Leave the pictures in the listing below aside and reproduce exactly the lines starting with the one with "E53H is shown with target K22, H23 and H26." and going on through the one with "E54P is shown with target K22.", both ends included.

****

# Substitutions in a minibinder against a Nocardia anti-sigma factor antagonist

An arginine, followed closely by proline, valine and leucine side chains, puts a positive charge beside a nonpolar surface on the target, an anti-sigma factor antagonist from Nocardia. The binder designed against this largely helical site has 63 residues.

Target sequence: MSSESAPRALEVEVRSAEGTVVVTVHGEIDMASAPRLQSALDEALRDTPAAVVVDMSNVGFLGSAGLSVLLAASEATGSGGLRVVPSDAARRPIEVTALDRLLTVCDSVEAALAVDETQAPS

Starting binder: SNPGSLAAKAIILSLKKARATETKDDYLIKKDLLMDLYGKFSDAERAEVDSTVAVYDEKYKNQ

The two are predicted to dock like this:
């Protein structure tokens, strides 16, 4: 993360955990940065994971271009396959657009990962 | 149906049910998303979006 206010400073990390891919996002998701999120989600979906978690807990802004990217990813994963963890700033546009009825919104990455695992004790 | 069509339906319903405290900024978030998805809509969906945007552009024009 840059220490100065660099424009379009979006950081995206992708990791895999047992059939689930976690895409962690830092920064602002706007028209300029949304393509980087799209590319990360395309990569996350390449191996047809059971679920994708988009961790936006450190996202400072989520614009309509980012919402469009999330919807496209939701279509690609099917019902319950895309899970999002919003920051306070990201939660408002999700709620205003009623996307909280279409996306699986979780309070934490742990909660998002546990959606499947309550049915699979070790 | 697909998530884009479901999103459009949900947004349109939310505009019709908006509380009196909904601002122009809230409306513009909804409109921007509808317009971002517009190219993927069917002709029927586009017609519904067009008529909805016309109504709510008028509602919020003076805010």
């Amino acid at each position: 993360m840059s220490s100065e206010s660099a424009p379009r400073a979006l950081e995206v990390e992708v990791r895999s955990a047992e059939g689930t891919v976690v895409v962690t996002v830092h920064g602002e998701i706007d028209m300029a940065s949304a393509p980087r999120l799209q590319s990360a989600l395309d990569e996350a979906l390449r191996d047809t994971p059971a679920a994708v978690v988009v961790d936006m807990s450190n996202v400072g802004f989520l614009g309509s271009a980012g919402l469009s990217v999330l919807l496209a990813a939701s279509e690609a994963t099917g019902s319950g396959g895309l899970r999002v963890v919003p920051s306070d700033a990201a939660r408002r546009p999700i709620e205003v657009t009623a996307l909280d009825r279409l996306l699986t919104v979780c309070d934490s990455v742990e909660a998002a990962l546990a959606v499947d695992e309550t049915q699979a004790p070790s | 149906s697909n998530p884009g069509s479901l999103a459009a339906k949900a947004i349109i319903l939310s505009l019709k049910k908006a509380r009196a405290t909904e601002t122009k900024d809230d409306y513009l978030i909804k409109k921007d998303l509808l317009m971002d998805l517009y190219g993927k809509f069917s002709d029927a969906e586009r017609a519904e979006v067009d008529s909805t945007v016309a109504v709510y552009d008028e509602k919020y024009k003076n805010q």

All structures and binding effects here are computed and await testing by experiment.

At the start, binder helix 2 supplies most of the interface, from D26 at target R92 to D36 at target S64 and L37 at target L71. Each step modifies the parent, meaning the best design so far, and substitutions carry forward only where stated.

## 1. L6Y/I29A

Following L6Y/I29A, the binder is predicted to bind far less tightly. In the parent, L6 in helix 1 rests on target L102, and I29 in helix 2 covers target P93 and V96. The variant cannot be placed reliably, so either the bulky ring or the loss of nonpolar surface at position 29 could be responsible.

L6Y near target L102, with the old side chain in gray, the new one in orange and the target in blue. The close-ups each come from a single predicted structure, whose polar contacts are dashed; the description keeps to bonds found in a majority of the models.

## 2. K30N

****

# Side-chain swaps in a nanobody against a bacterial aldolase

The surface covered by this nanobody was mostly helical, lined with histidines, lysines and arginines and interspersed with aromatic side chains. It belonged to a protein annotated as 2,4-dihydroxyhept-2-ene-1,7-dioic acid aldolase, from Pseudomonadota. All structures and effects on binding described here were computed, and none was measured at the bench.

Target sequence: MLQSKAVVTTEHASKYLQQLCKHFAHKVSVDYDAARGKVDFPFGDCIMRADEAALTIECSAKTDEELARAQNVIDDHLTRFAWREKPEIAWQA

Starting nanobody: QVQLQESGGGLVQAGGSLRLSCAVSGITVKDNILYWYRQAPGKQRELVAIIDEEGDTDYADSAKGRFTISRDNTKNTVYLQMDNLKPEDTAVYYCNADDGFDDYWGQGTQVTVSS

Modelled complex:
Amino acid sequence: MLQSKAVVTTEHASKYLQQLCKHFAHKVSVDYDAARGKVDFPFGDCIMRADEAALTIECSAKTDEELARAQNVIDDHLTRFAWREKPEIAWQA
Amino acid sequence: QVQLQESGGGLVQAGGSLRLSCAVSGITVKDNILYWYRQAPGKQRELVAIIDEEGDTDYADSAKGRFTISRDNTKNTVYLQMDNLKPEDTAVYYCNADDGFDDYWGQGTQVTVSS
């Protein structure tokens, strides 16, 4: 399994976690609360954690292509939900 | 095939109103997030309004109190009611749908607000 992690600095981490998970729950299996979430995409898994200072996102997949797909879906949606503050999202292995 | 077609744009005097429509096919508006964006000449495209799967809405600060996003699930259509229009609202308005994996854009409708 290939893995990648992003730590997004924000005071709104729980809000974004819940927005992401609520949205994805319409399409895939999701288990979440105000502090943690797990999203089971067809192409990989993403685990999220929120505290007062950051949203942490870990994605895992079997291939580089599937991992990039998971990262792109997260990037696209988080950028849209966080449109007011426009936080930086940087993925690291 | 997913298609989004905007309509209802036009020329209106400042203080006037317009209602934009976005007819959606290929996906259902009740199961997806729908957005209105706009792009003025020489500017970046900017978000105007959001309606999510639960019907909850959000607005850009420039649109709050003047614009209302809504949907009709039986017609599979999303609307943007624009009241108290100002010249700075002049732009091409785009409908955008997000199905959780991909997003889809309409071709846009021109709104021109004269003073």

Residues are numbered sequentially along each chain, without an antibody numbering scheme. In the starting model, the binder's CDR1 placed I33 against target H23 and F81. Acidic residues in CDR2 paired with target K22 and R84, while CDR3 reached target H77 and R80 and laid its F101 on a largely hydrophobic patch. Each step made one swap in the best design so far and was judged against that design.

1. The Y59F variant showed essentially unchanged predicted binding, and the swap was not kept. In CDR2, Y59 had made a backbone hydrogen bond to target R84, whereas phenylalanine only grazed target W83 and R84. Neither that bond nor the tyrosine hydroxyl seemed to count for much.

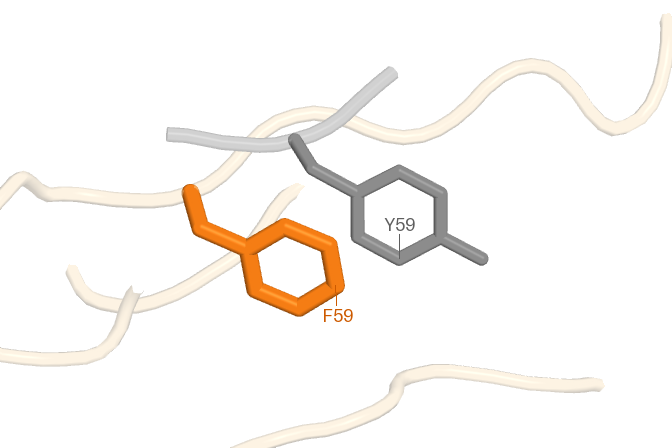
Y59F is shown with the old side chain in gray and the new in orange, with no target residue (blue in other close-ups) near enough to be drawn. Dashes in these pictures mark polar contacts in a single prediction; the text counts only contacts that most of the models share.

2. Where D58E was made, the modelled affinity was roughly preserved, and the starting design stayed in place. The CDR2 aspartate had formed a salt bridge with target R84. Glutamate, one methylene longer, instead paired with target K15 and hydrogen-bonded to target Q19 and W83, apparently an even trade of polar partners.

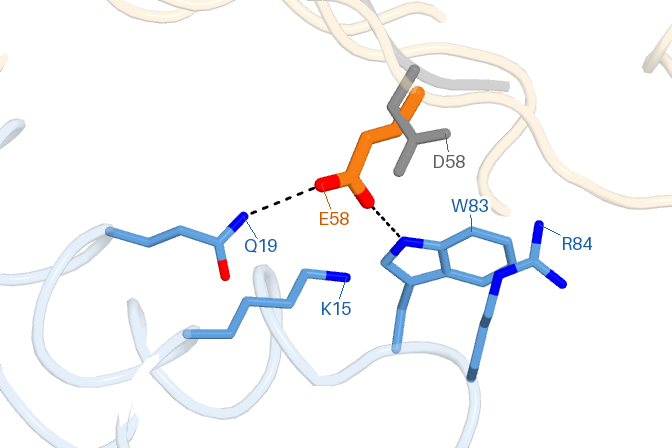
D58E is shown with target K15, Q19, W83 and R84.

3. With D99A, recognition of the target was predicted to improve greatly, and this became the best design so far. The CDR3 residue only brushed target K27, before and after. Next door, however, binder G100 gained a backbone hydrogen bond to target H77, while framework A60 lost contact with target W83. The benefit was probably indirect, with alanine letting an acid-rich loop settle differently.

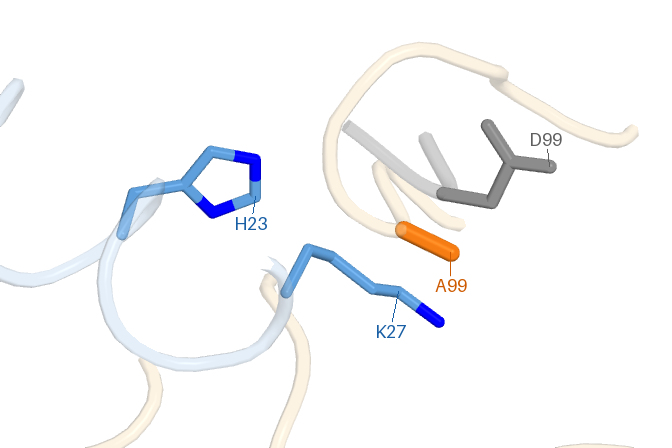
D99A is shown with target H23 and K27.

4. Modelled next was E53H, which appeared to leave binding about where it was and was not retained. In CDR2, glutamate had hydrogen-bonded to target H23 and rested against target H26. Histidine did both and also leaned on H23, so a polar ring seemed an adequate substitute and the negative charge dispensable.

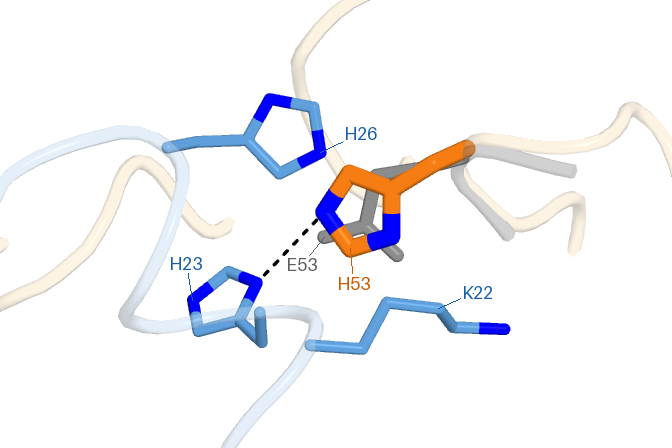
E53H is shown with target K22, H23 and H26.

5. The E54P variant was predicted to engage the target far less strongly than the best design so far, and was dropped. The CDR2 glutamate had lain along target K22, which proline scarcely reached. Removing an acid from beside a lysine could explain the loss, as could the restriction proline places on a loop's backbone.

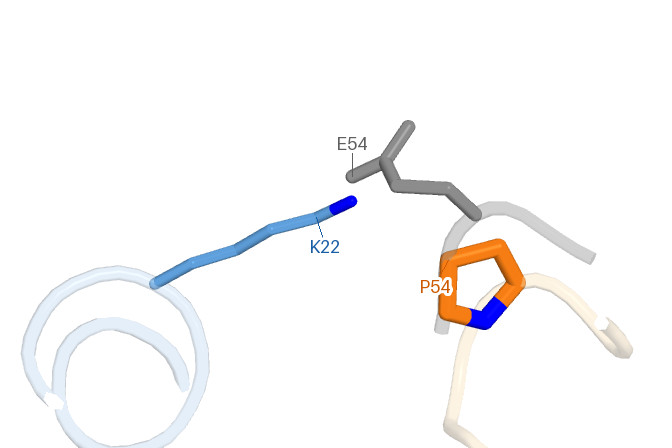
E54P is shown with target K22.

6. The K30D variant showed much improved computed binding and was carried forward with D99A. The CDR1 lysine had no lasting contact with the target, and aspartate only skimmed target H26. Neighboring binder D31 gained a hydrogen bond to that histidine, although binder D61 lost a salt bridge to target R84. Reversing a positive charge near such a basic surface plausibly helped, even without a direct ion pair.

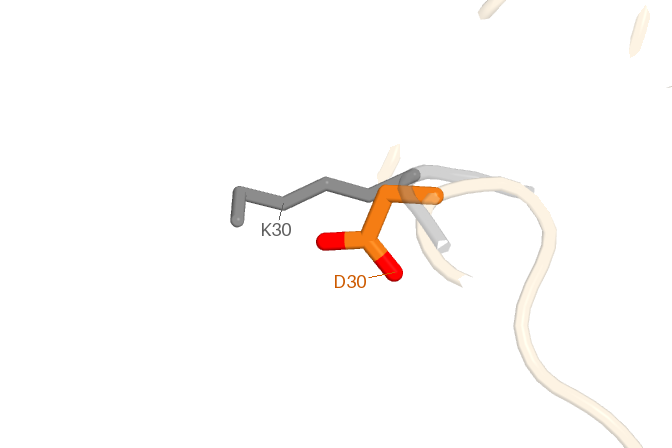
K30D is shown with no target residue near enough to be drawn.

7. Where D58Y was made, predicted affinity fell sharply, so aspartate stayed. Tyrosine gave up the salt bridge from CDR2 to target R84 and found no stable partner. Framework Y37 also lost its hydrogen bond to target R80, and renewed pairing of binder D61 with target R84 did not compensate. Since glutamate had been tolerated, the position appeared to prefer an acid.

****

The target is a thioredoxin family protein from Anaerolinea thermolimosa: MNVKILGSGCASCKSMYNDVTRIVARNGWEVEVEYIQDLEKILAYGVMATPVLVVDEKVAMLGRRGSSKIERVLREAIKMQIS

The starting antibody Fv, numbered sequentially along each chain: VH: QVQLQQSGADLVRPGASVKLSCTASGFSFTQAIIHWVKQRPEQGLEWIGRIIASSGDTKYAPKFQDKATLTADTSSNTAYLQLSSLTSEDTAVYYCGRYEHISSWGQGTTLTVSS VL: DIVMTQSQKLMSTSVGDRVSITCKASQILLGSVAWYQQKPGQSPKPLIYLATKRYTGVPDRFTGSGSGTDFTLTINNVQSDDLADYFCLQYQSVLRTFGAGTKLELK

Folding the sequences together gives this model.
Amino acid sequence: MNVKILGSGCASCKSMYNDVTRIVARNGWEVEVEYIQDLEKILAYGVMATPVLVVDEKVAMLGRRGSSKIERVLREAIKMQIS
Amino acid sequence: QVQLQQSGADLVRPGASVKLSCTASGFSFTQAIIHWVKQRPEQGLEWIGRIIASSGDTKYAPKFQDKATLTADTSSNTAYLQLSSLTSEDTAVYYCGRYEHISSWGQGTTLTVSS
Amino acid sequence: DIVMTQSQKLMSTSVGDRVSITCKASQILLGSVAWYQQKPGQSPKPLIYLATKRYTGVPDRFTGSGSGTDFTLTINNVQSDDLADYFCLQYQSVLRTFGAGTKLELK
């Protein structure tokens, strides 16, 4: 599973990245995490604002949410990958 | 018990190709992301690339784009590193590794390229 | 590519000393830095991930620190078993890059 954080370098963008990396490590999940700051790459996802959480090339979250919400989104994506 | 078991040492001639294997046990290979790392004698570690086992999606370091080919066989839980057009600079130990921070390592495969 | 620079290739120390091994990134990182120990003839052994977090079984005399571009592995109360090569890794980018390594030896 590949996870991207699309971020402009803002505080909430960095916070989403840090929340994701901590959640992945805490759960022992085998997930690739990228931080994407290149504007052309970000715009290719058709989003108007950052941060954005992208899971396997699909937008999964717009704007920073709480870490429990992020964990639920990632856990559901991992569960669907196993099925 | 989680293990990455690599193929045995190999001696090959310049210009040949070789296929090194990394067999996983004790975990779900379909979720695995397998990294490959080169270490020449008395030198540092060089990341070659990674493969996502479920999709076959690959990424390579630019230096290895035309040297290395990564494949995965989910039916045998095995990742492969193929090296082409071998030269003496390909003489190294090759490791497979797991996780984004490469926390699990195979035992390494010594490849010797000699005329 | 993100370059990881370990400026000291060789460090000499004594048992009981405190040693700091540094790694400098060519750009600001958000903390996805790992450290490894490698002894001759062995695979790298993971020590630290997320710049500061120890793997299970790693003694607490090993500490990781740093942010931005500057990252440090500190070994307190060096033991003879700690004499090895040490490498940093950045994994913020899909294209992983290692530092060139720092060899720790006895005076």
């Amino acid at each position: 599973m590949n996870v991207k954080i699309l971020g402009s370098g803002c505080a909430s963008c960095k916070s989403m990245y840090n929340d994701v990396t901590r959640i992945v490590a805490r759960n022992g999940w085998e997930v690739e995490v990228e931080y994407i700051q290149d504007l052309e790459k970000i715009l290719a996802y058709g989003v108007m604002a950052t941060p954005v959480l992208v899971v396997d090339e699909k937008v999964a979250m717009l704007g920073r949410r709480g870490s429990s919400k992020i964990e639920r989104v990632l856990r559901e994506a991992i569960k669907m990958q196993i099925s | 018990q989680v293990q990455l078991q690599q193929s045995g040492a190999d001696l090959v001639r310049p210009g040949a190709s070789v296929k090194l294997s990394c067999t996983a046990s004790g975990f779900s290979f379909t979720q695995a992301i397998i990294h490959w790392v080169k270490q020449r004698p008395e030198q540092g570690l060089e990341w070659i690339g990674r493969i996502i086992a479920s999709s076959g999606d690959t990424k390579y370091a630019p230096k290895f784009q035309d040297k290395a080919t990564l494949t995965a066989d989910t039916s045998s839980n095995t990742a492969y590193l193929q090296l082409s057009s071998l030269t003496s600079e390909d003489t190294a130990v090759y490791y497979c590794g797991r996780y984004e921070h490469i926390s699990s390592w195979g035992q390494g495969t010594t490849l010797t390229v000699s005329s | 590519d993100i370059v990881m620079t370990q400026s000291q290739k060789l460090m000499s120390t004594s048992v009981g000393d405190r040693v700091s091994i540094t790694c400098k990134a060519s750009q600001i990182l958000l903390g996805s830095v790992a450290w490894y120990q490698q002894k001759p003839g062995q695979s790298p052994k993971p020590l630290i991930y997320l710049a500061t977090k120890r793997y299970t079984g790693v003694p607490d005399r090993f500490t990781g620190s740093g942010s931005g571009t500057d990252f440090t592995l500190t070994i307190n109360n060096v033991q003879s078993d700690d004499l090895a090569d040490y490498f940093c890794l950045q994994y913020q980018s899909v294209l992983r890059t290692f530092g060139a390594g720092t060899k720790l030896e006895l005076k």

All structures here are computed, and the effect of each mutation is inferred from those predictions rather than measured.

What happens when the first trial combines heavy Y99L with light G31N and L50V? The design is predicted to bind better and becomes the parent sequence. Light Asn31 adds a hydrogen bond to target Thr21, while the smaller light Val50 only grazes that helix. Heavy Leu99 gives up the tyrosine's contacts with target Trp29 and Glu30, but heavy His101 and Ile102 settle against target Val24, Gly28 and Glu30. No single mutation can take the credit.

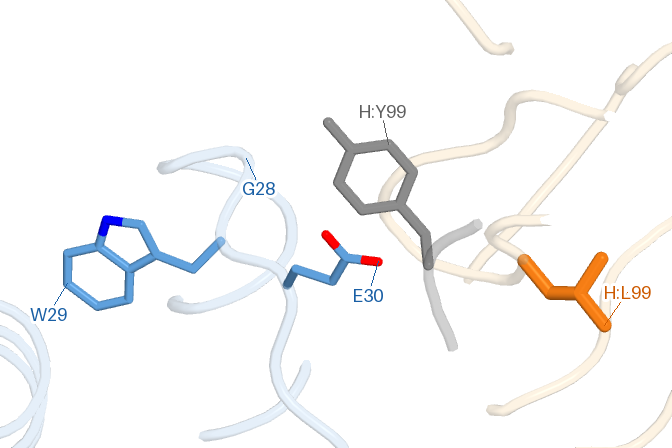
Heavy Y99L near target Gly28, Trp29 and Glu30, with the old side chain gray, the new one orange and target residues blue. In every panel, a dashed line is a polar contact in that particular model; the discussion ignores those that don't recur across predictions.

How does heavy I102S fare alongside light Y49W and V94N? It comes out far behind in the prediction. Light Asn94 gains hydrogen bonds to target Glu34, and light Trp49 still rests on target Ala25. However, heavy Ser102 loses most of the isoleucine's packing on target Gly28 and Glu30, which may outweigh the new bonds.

****

> WRITTEN ANSWER
E53H is shown with target K22, H23 and H26.

5. The E54P variant was predicted to engage the target far less strongly than the best design so far, and was dropped. The CDR2 glutamate had lain along target K22, which proline scarcely reached. Removing an acid from beside a lysine could explain the loss, as could the restriction proline places on a loop's backbone.

E54P is shown with target K22.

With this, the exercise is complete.